И все пока шло по моему плану, если бы не чертов психолог, явившийся как-то ко мне в палату примерно через час после обхода. Я как раз натягивала бандаж, снимать который совсем мне пока не рекомендовали.
– Доброе утро, Наталья Анатольевна.
– Доброе, – ответила я, хотя внутри уже окрепла уверенность, что ничего доброго в этом утре, как, собственно, и во всем предстоящем дне, не предвидится.
– Мне бы с вами поговорить.
– На сеансах не наговариваетесь?
– Дело не в сеансах. Меня мучает один вопрос, и только вы можете его разрешить, – произнес он, присаживаясь на стул у двери.
– Давайте попробуем.
– Скажите, я не мог видеть вас несколько лет назад в доме инвалидов, что в Румянцево?
У меня из руки выпала расческа, которую я только что взяла с подоконника.
– Что? В Румянцево? Где это? – настолько фальшиво, что сама услышала это, проговорила я.
– Да, именно в Румянцево. Там есть дом инвалидов, я какое-то время назад собирал там материал для научной статьи. И, как мне кажется, вас я именно там и видел. Правда, звали вас иначе, да и выглядели вы довольно плачевно, – говоря это, психолог не сводил глаз с моего лица, и это вдруг вернуло мне и силы, и уверенность.

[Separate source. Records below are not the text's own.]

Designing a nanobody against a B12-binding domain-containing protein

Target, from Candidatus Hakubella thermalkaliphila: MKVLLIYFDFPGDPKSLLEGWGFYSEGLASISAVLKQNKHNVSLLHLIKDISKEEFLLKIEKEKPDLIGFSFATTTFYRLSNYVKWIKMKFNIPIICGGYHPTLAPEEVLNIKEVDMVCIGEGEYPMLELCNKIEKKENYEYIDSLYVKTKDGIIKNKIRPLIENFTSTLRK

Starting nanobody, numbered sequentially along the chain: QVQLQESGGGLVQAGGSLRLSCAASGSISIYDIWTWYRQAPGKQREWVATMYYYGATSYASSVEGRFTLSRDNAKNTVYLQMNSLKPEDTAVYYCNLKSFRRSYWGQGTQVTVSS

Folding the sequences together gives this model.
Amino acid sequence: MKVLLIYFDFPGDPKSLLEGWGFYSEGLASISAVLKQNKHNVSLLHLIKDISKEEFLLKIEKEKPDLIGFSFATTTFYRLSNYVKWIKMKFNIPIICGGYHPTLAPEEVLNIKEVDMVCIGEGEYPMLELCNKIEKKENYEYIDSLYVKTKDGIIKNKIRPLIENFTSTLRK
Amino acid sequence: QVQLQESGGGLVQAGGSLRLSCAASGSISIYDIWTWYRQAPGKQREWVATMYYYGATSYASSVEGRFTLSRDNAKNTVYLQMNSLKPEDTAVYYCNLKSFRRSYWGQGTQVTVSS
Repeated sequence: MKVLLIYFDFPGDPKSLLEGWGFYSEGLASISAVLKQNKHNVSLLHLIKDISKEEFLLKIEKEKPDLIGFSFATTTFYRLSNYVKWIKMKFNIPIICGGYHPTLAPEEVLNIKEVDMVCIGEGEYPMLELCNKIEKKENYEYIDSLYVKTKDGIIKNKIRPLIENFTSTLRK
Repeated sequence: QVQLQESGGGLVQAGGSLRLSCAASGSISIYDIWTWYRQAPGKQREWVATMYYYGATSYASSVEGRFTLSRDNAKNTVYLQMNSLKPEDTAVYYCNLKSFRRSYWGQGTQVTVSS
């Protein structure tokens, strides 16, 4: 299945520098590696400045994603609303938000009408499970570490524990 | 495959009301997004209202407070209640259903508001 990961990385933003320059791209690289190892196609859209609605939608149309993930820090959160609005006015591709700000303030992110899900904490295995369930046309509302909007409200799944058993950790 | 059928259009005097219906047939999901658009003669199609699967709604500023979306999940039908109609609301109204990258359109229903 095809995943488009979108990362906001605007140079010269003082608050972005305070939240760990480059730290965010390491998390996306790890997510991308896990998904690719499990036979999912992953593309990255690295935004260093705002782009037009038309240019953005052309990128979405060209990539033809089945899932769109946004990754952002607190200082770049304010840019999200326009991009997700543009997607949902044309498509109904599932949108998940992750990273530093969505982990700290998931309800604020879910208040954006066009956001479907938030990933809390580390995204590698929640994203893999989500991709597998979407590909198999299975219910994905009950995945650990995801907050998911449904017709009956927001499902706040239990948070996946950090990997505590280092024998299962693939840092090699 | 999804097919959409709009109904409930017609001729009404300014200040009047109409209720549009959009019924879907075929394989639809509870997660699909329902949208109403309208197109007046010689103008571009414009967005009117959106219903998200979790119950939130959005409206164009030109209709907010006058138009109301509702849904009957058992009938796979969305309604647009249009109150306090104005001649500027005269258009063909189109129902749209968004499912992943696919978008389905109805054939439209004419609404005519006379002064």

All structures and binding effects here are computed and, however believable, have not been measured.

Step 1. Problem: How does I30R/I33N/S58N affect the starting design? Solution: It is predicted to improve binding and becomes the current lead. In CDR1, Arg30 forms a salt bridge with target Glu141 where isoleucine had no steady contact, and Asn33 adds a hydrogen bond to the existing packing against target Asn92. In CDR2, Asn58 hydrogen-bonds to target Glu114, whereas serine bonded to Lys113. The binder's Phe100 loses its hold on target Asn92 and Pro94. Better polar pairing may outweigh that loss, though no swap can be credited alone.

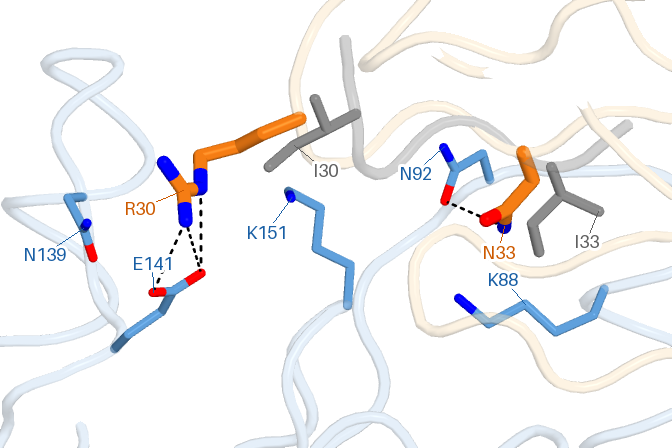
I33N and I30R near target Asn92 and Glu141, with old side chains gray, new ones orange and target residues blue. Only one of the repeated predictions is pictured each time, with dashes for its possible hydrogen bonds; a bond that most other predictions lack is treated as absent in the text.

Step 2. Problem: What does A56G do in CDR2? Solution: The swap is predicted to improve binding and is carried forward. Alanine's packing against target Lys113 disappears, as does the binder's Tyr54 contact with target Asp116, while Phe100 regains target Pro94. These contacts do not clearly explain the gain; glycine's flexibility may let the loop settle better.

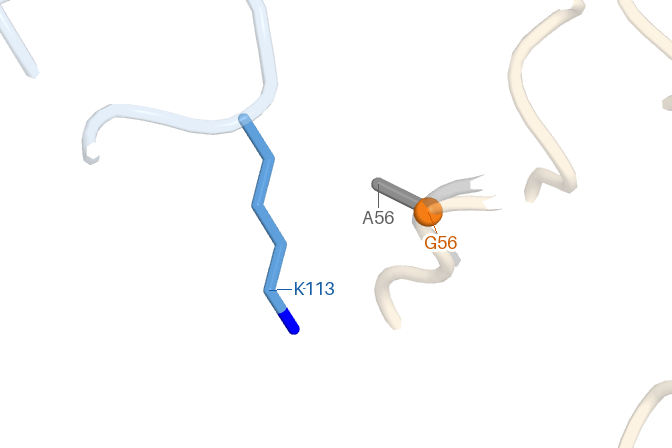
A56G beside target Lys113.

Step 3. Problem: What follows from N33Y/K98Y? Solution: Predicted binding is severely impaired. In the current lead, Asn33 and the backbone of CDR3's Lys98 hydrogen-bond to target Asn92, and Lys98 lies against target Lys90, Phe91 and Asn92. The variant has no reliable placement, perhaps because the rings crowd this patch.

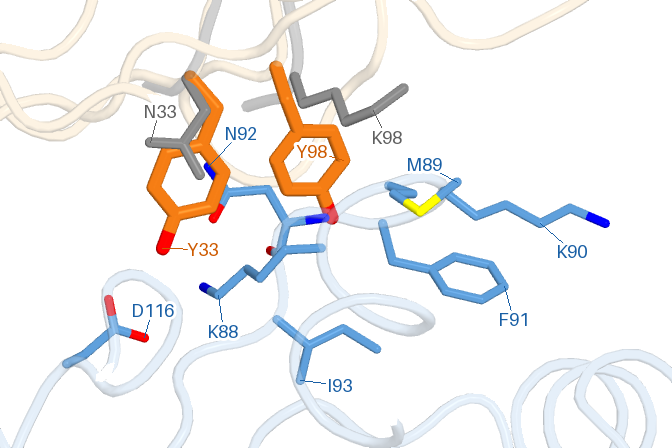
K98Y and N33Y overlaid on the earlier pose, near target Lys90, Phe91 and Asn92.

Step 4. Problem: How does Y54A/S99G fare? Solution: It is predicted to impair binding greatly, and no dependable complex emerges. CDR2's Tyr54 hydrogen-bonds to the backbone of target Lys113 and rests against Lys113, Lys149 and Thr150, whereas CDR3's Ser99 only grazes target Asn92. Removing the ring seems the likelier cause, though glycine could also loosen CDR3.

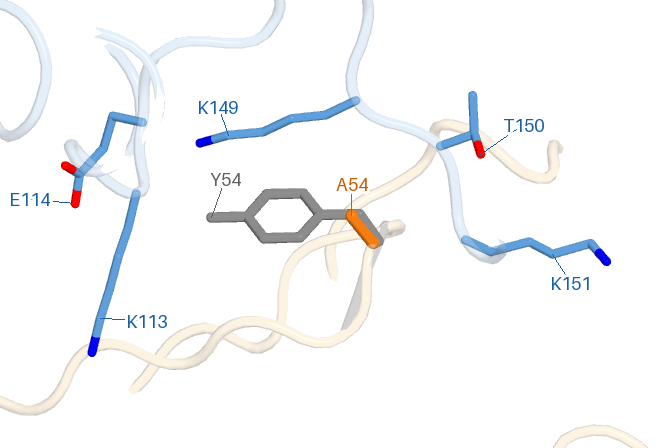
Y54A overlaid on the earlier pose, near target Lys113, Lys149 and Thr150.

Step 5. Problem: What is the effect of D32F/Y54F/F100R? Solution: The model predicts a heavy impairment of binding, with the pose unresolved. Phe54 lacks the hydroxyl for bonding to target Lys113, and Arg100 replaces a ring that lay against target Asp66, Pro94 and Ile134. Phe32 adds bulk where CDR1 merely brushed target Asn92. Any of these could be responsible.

Я выпрямилась, насмешливо посмотрела на него и спросила:
– Это что же вы имеете в виду?
– То, что вы были полностью обездвижены.
Я соскочила с кровати, сделала пару пируэтов в сторону двери, наклонилась к самому лицу опешившего психолога и ласково спросила:
– Как вы считаете, может ли человек, несколько лет назад, по вашим словам, полностью обездвиженный, сделать подобное? Вы ошиблись, уважаемый Евгений Михайлович.

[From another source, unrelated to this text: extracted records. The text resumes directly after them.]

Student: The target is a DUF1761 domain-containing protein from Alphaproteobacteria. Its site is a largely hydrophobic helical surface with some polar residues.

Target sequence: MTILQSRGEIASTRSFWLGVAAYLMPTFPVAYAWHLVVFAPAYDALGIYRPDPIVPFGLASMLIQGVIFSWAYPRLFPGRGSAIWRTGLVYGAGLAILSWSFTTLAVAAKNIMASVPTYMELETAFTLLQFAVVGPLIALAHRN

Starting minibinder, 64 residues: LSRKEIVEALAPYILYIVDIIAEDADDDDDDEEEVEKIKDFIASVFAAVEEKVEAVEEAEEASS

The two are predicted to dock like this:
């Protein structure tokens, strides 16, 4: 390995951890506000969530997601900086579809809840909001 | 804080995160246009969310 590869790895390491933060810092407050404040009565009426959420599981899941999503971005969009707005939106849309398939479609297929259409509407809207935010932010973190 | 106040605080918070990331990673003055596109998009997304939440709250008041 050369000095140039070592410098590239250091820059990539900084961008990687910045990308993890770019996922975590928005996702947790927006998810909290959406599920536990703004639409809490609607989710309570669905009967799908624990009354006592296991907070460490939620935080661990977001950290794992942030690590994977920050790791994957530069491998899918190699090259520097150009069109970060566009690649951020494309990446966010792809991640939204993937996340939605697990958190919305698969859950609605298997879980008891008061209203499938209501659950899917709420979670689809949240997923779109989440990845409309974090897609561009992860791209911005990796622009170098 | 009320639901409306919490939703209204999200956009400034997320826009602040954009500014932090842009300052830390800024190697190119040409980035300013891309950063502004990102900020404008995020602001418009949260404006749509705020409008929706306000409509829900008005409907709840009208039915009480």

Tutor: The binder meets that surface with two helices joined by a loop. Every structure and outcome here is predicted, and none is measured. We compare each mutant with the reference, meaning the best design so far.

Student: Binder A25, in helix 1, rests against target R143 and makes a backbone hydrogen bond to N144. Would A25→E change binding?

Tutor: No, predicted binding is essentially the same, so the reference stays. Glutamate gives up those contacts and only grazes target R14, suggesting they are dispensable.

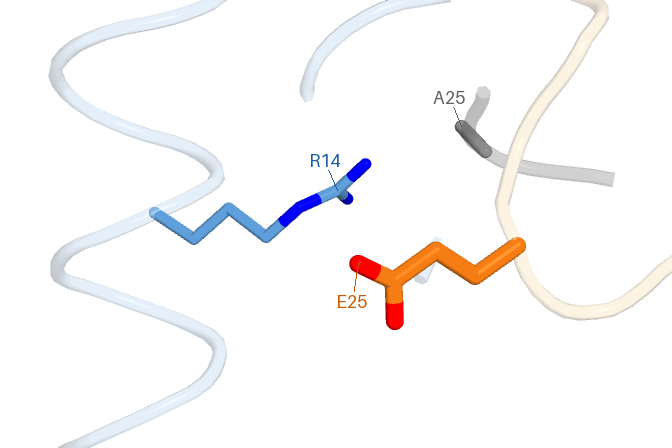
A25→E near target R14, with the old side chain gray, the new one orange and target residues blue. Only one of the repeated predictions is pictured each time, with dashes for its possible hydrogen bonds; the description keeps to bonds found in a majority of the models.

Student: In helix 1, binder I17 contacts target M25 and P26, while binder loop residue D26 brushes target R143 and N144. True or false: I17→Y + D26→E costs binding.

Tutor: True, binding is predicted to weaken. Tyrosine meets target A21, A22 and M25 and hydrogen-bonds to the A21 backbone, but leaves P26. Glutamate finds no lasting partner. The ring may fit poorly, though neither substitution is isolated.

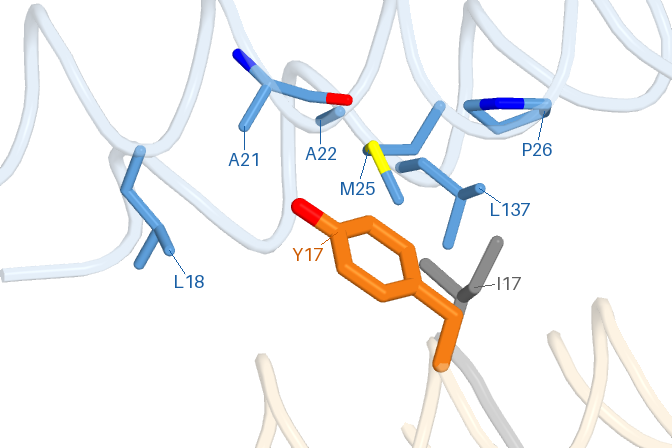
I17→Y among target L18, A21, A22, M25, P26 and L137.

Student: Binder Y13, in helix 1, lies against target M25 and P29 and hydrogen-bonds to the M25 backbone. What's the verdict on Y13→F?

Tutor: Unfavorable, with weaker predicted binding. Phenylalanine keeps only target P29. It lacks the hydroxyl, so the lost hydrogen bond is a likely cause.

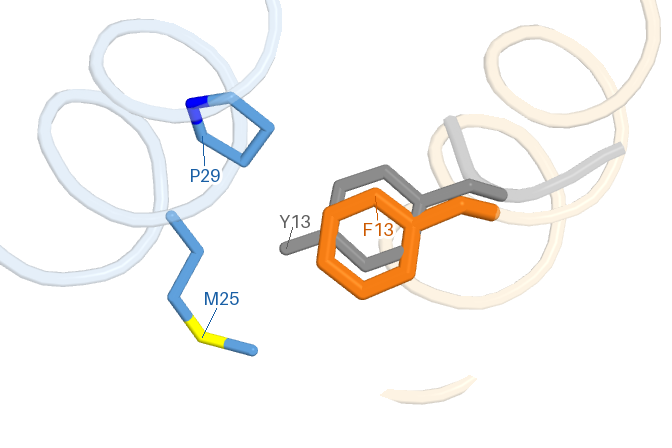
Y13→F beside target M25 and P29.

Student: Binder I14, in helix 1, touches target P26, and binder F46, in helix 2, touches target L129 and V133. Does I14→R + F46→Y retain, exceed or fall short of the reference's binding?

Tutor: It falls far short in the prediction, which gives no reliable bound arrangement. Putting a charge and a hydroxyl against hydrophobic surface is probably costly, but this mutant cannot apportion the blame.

Он как-то странно посмотрел на меня, помолчал, потом тяжело поднялся и взялся за ручку двери:
– Возможно. Но я это обязательно проверю. Всего доброго.
Он вышел из палаты, а я без сил опустилась на пол и обхватила голову руками. Разумеется, в архиве Румянцевского дома инвалидов хранится моя история болезни, с настоящим именем и фамилией. Да, вряд ли психологу удастся доказать, что я и та, чью историю он увидит, одно и то же лицо, но мне-то к чему такие потрясения? Нет, нужно срочно что-то решать.
Я вскочила и в панике заметалась по палате, не представляя, что делать. Но потом, решив, что ко всему нужно подходить с трезвой головой, взяла себя в руки и позвонила Кате. Я не опасалась звонить ей – я делала это по телефонной карте, купленной даже без паспорта у каких-то парней в городе, Катя постаралась. Когда сестра сняла трубку, я попросила ее как можно скорее приехать ко мне, но на территорию клиники не заходить и даже рядом машину не светить.
– Остановись в поселке, там есть небольшое кафе «Багульник», – инструктировала я. – Внутрь не заходи, умрешь от ароматов. Я приду сама, только позвони, когда будешь минутах в десяти от поселка.